Without much more detail it’s hard to see exactly where you went wrong, but I think you made a mistake somewhere.

We are given that the elevation is $20^\circ$ and the height is $600$m. From this, we can deduce that the original distance $d_0$ (along the ground) to the aircraft is $\frac{600}{\tan(20^\circ)} \approx 1648.486$m.

Now we wish to obtain the bearing after travelling east. First, we calculate the ‘distance north’ $d_N$ to aircraft to be $d_0 \times \cos(30^\circ) \approx 1427.631$m and the ‘distance east’ $d_E$ to the aircraft to be $d_0 \times \sin(30^\circ) \approx 824.243$m. These two distances are the legs of the right-angled triangle with the line along the ground to the aircraft being the hypotenuse. The new bearing will then be $\tan^{-1}(\frac{d_E + 1000}{d_N}) \approx \mathbf{51.953^\circ}$ as the book states.
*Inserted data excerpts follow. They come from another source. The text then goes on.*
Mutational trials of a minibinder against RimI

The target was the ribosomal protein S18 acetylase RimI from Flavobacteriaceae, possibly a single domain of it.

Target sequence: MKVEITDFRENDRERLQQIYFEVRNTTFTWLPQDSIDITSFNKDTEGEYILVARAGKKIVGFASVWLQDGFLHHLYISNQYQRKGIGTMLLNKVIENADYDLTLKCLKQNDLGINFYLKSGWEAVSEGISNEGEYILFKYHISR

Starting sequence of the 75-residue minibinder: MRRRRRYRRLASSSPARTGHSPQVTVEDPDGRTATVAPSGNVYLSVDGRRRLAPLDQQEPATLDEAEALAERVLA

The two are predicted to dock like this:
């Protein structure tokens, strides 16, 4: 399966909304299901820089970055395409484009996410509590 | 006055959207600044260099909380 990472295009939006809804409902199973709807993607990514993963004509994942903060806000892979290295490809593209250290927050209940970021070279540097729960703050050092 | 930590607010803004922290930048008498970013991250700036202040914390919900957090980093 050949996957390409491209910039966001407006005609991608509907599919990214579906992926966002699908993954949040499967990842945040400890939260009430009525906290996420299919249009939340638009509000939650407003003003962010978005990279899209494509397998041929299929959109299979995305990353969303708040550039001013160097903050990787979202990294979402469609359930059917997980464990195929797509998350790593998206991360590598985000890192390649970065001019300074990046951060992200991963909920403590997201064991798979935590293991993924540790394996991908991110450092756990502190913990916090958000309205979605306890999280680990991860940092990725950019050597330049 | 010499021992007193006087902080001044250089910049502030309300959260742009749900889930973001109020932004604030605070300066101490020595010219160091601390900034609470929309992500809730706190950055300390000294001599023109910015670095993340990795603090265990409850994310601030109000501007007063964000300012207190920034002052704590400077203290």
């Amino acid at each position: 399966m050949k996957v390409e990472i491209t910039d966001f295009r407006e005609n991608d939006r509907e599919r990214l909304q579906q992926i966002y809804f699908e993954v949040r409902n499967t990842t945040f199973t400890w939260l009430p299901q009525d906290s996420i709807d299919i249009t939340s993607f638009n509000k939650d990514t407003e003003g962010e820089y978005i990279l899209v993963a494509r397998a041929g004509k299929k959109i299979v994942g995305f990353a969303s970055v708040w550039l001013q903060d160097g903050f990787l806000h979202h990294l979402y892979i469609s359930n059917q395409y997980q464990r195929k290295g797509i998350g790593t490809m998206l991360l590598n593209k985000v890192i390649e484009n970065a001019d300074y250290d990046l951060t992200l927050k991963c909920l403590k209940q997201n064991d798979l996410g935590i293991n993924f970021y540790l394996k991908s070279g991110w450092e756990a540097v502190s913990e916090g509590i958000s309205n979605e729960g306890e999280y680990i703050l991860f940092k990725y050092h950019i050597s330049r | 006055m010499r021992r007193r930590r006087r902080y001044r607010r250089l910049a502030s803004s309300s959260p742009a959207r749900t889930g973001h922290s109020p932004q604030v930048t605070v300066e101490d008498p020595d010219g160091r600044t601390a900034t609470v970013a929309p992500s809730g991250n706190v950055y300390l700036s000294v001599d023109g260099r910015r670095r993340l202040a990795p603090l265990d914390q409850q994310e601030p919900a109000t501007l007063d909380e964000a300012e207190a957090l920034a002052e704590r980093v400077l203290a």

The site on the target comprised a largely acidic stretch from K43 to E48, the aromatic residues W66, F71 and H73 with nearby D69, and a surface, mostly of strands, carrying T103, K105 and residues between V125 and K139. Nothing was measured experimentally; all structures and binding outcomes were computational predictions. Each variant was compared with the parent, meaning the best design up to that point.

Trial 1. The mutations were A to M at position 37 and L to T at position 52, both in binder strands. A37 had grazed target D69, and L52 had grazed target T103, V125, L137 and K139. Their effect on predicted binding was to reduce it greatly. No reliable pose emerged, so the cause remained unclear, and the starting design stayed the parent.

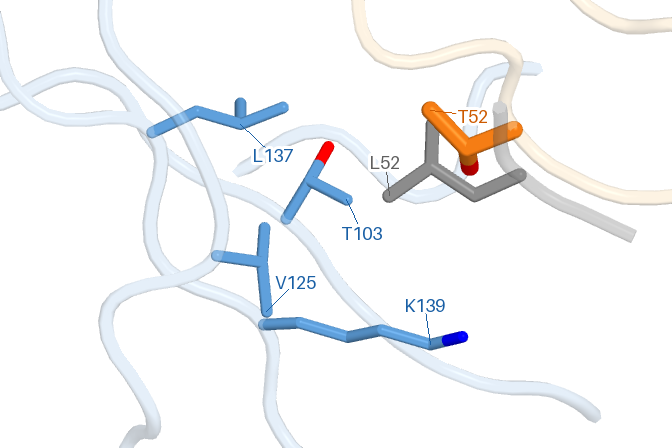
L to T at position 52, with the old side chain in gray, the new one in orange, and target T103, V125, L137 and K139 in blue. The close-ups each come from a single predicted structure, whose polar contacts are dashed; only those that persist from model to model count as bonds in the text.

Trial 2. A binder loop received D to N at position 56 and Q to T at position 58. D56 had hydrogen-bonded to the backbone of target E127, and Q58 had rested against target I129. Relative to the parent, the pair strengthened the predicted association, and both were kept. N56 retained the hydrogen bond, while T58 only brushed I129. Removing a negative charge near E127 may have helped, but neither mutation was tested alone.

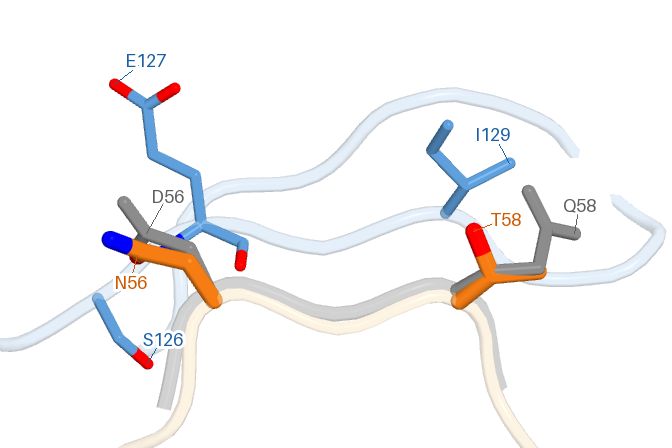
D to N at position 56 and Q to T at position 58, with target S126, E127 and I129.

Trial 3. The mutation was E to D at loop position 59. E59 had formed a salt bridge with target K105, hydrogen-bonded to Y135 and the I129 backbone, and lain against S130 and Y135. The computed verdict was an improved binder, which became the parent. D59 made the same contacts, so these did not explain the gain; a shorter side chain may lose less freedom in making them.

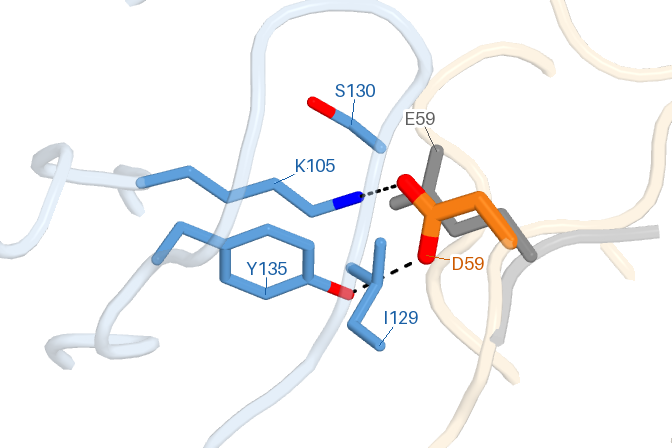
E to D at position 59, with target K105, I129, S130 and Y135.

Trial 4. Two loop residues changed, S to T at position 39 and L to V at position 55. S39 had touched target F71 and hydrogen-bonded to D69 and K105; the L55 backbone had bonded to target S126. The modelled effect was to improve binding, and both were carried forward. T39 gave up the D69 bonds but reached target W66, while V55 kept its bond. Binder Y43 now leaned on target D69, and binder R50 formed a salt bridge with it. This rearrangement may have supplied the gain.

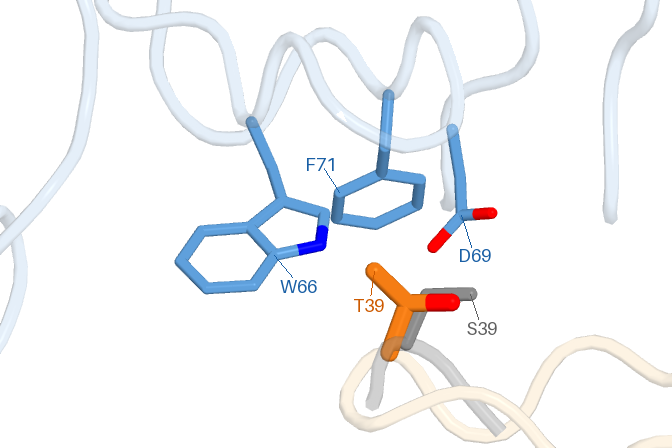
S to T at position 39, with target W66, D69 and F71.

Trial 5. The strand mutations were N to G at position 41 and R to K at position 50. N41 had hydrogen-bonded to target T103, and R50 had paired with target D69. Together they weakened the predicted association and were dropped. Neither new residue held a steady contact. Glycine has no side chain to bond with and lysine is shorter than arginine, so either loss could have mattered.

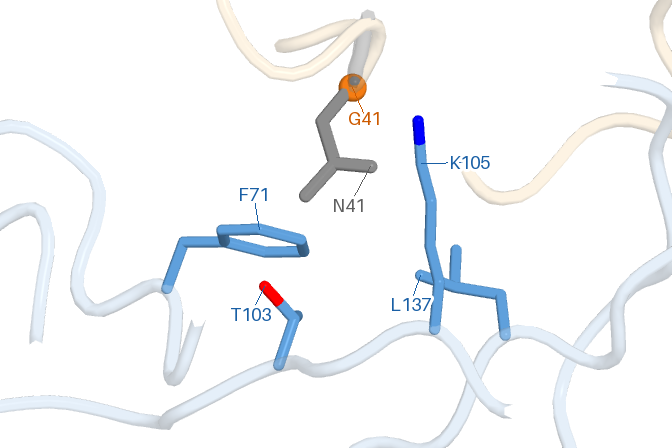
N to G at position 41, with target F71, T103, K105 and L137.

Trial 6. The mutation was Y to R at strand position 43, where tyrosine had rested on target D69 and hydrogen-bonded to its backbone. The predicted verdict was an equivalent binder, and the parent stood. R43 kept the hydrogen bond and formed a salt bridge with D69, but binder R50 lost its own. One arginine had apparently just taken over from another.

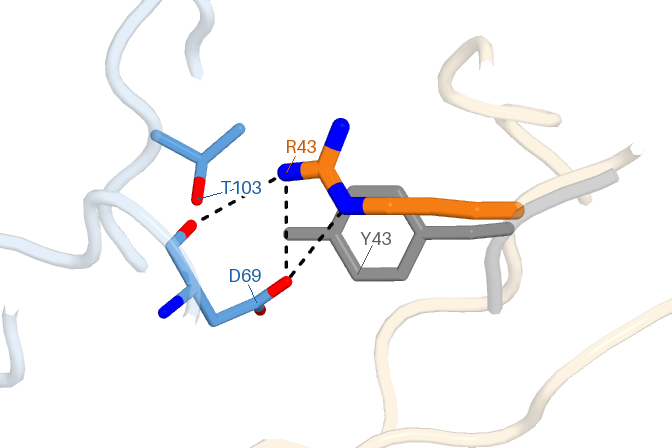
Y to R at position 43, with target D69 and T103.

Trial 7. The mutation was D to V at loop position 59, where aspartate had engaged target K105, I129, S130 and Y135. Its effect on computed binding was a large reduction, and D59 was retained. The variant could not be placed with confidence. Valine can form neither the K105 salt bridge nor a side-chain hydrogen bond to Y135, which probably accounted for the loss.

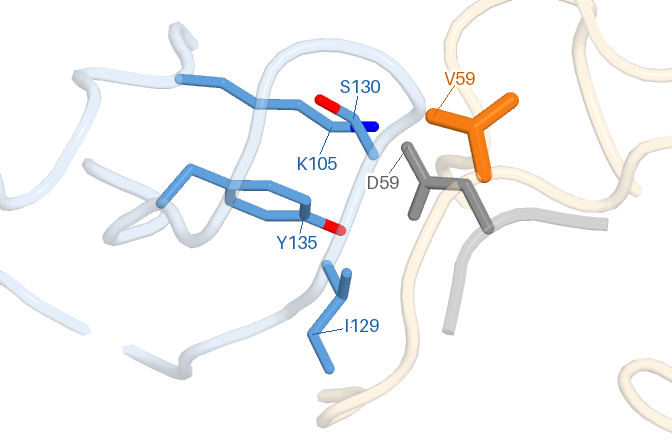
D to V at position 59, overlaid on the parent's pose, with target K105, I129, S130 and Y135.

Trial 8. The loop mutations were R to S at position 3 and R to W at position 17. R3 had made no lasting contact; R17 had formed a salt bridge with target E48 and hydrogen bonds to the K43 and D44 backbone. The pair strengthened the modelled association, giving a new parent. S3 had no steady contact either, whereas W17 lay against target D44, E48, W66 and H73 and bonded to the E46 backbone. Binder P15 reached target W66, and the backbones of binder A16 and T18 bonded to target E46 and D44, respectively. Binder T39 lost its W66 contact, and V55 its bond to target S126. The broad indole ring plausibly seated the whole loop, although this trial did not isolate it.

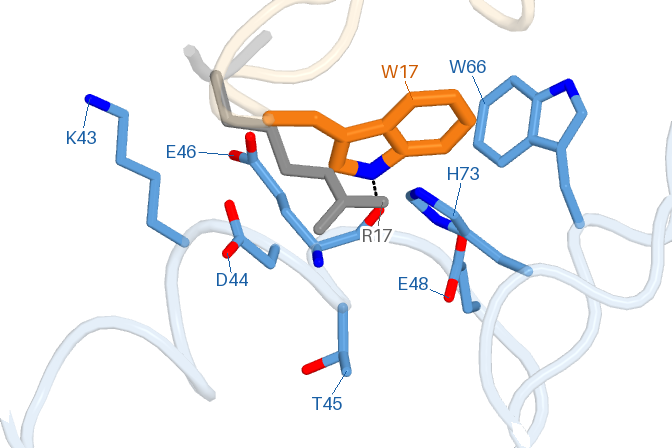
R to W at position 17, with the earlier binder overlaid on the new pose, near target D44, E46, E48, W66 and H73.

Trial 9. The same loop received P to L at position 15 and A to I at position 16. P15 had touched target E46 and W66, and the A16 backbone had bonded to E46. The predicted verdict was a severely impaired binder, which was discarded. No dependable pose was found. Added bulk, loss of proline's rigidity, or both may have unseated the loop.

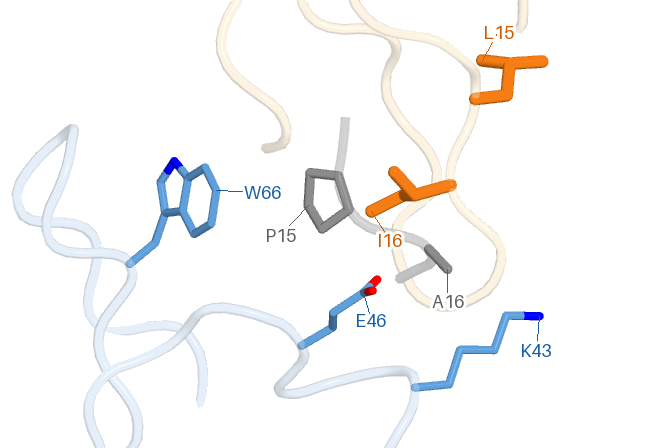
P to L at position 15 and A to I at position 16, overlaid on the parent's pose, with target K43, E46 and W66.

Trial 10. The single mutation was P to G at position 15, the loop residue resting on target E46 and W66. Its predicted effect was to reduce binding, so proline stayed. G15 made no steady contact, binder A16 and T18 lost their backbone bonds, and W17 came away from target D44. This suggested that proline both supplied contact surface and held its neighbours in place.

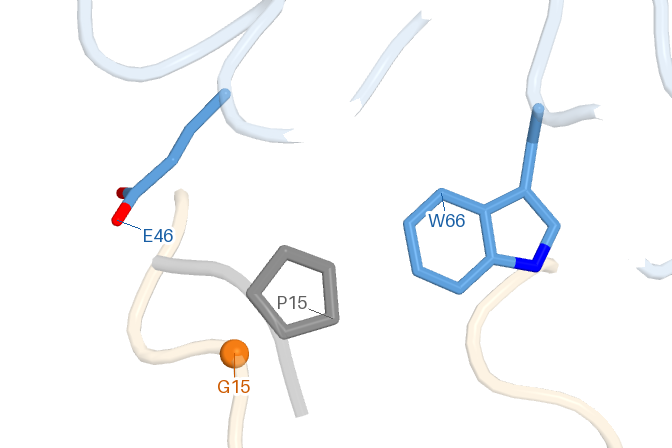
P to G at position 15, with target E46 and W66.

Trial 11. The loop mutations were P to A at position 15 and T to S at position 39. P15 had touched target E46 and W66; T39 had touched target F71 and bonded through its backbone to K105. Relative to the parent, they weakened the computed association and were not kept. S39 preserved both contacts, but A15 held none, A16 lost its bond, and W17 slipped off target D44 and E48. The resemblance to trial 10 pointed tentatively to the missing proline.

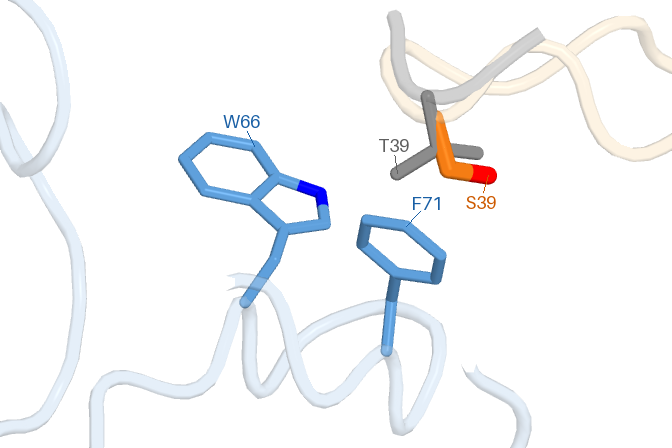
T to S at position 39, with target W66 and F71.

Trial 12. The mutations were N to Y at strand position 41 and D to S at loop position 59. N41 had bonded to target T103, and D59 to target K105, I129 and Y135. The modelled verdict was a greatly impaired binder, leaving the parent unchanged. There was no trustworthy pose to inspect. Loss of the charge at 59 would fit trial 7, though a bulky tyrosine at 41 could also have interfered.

To obtain the new elevation we can calculate the new distance $d_1$ (along the ground) to be $\sqrt{{d_N}^2 + (d_E + 1000)^2} \approx 2316.43$m. We could have used the angle we calculated earlier but I used the Pythagorean theorem to preserve precision. The elevation is then $\tan^{-1}(\frac{600}{d_1}) \approx \mathbf{14.52^\circ}$, which also matches the book’s answer.

(Note that I didn’t use any fancy rules; just basic trigonometric functions.)